BioChemics is a privately held company formed in 1991 by defendant John Masiz who serves as its Chairman, CEO and President. Defendant Craig Medoff provided services to the company through another entity and solicited potential investors. Defendant Gregory Kroning is a consultant to the company who also solicited potential investors.
Over a three year period the defendants are alleged to have made a series of misrepresentations to potential investors in connection with the sale of BioChemics securities which included:
- Claims that in 2011 the company had ongoing research and development collaborations with certain other pharmaceutical companies which either did not exist or had terminated two years earlier;
- Representing that in 2010 the company had two drugs then under FDA review when in fact it did not;
- Giving investors reports on the progress and results of clinical trials for BioChemics’ products which were false;
- Providing investors with incorrect valuations for the company which supposedly were prepared by reputable independent investment banks, one of which included a claim that it was worth up to $2 billion in 2009; and
- Telling investors that Mr. Masiz was going to fund BioChemics’ operating expenses and clinical trials and that he was not taking a salary when in fact he was paying for his living expenses from investor funds.

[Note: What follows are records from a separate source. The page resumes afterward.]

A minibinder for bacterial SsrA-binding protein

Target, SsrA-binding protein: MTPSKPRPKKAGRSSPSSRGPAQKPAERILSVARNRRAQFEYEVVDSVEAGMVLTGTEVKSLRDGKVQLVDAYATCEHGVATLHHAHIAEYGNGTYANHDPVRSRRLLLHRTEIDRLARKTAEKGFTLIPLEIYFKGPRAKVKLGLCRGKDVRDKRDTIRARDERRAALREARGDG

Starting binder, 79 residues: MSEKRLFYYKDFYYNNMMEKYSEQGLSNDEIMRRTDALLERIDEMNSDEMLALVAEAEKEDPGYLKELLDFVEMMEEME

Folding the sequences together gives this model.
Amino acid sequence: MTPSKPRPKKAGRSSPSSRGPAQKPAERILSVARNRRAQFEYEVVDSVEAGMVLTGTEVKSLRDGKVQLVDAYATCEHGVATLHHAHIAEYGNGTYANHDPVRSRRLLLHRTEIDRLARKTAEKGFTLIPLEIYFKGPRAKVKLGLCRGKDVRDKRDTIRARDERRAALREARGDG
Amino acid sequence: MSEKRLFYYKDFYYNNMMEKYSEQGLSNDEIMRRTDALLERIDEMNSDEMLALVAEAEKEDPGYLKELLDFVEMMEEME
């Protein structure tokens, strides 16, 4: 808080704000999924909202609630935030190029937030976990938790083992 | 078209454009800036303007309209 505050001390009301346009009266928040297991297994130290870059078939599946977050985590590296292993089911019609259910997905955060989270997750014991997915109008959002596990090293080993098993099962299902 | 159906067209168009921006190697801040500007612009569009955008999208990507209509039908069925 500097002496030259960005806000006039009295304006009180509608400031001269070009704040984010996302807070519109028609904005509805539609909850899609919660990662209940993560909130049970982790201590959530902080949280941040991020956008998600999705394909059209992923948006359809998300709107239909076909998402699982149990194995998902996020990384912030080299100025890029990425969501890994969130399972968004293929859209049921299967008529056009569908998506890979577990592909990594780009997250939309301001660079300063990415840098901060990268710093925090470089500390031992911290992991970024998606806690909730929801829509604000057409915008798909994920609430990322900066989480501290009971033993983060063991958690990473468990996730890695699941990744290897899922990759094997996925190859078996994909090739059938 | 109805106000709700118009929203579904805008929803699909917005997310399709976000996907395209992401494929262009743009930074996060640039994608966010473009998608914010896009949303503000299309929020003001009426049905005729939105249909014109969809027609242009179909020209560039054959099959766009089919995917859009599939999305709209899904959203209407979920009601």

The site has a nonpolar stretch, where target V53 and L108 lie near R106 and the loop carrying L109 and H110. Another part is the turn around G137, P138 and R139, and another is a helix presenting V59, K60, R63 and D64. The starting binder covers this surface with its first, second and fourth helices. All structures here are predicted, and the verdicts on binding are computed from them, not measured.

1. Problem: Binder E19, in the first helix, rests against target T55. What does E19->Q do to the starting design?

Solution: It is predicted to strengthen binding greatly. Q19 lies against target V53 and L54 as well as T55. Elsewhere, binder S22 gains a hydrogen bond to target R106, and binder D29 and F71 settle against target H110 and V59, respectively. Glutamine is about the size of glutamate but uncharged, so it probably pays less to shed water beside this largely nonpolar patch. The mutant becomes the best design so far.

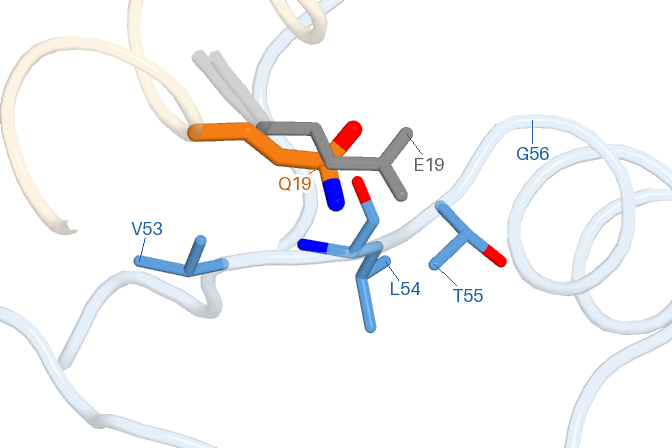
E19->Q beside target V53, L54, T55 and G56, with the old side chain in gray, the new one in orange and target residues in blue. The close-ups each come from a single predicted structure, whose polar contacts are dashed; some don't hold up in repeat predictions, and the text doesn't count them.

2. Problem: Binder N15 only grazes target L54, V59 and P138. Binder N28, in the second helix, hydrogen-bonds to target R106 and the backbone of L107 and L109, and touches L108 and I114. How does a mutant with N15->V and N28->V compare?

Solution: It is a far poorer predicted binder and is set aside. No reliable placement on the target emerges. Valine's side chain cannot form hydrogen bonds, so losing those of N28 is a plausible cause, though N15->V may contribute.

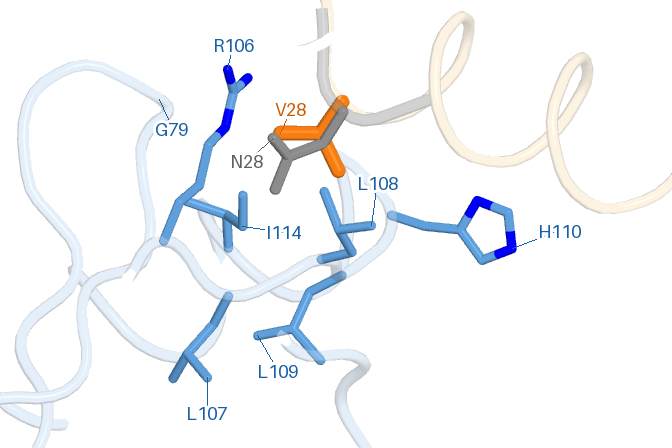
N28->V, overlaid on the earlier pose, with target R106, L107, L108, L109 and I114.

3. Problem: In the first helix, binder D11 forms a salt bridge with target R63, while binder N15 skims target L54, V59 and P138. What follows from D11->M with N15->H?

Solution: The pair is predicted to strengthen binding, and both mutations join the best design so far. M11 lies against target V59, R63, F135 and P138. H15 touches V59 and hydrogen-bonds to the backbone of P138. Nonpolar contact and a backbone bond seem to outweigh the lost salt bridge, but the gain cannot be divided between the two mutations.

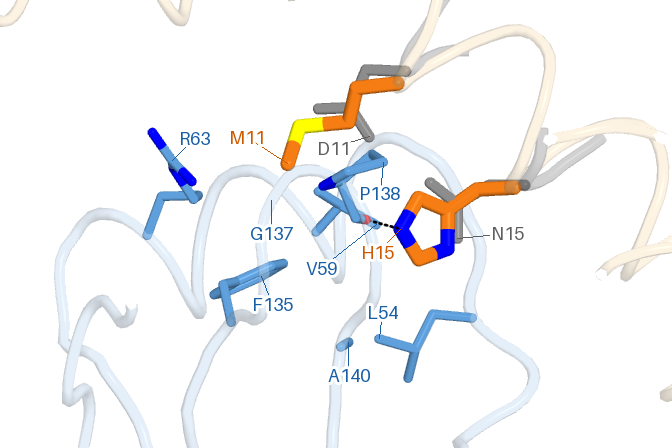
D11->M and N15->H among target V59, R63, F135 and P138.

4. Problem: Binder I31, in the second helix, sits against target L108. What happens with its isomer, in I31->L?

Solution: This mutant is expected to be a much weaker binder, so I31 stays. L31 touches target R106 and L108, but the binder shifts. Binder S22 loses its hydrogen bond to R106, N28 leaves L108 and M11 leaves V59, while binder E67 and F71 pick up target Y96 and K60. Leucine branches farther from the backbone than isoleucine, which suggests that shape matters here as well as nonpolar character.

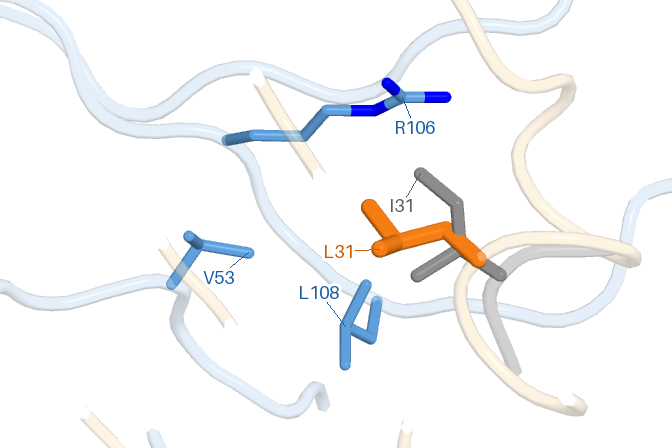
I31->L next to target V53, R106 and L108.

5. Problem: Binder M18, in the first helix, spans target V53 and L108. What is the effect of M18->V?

Previously, each of the individual defendants had violated the federal securities laws.
Mr. Masiz: In 2004 he was enjoined from violating the antifraud provisions of the federal securities laws and barred from serving as an officer or director of a public company for five years in connection in an action involving a pharmaceutical company.
Mr. Medoff: In 1993 he was a defendant in a case involving the sale of unregistered securities and consented to the entry of a permanent injunction prohibiting future violations of the antifraud provisions of the federal securities laws. Two years later the Commission entered an order barring him from the securities business and he pleaded guilty to two counts of conspiracy to commit securities fraud in a criminal case.
Mr. Kroning: He was a registered representative and has been barred for one year from the industry by the New York Stock Exchange but has not sought re-entry.
The Commission’s complaint alleges violations of Securities Act Section 17(a) and Exchange Act Sections 10(b) and 15(a). The case is pending.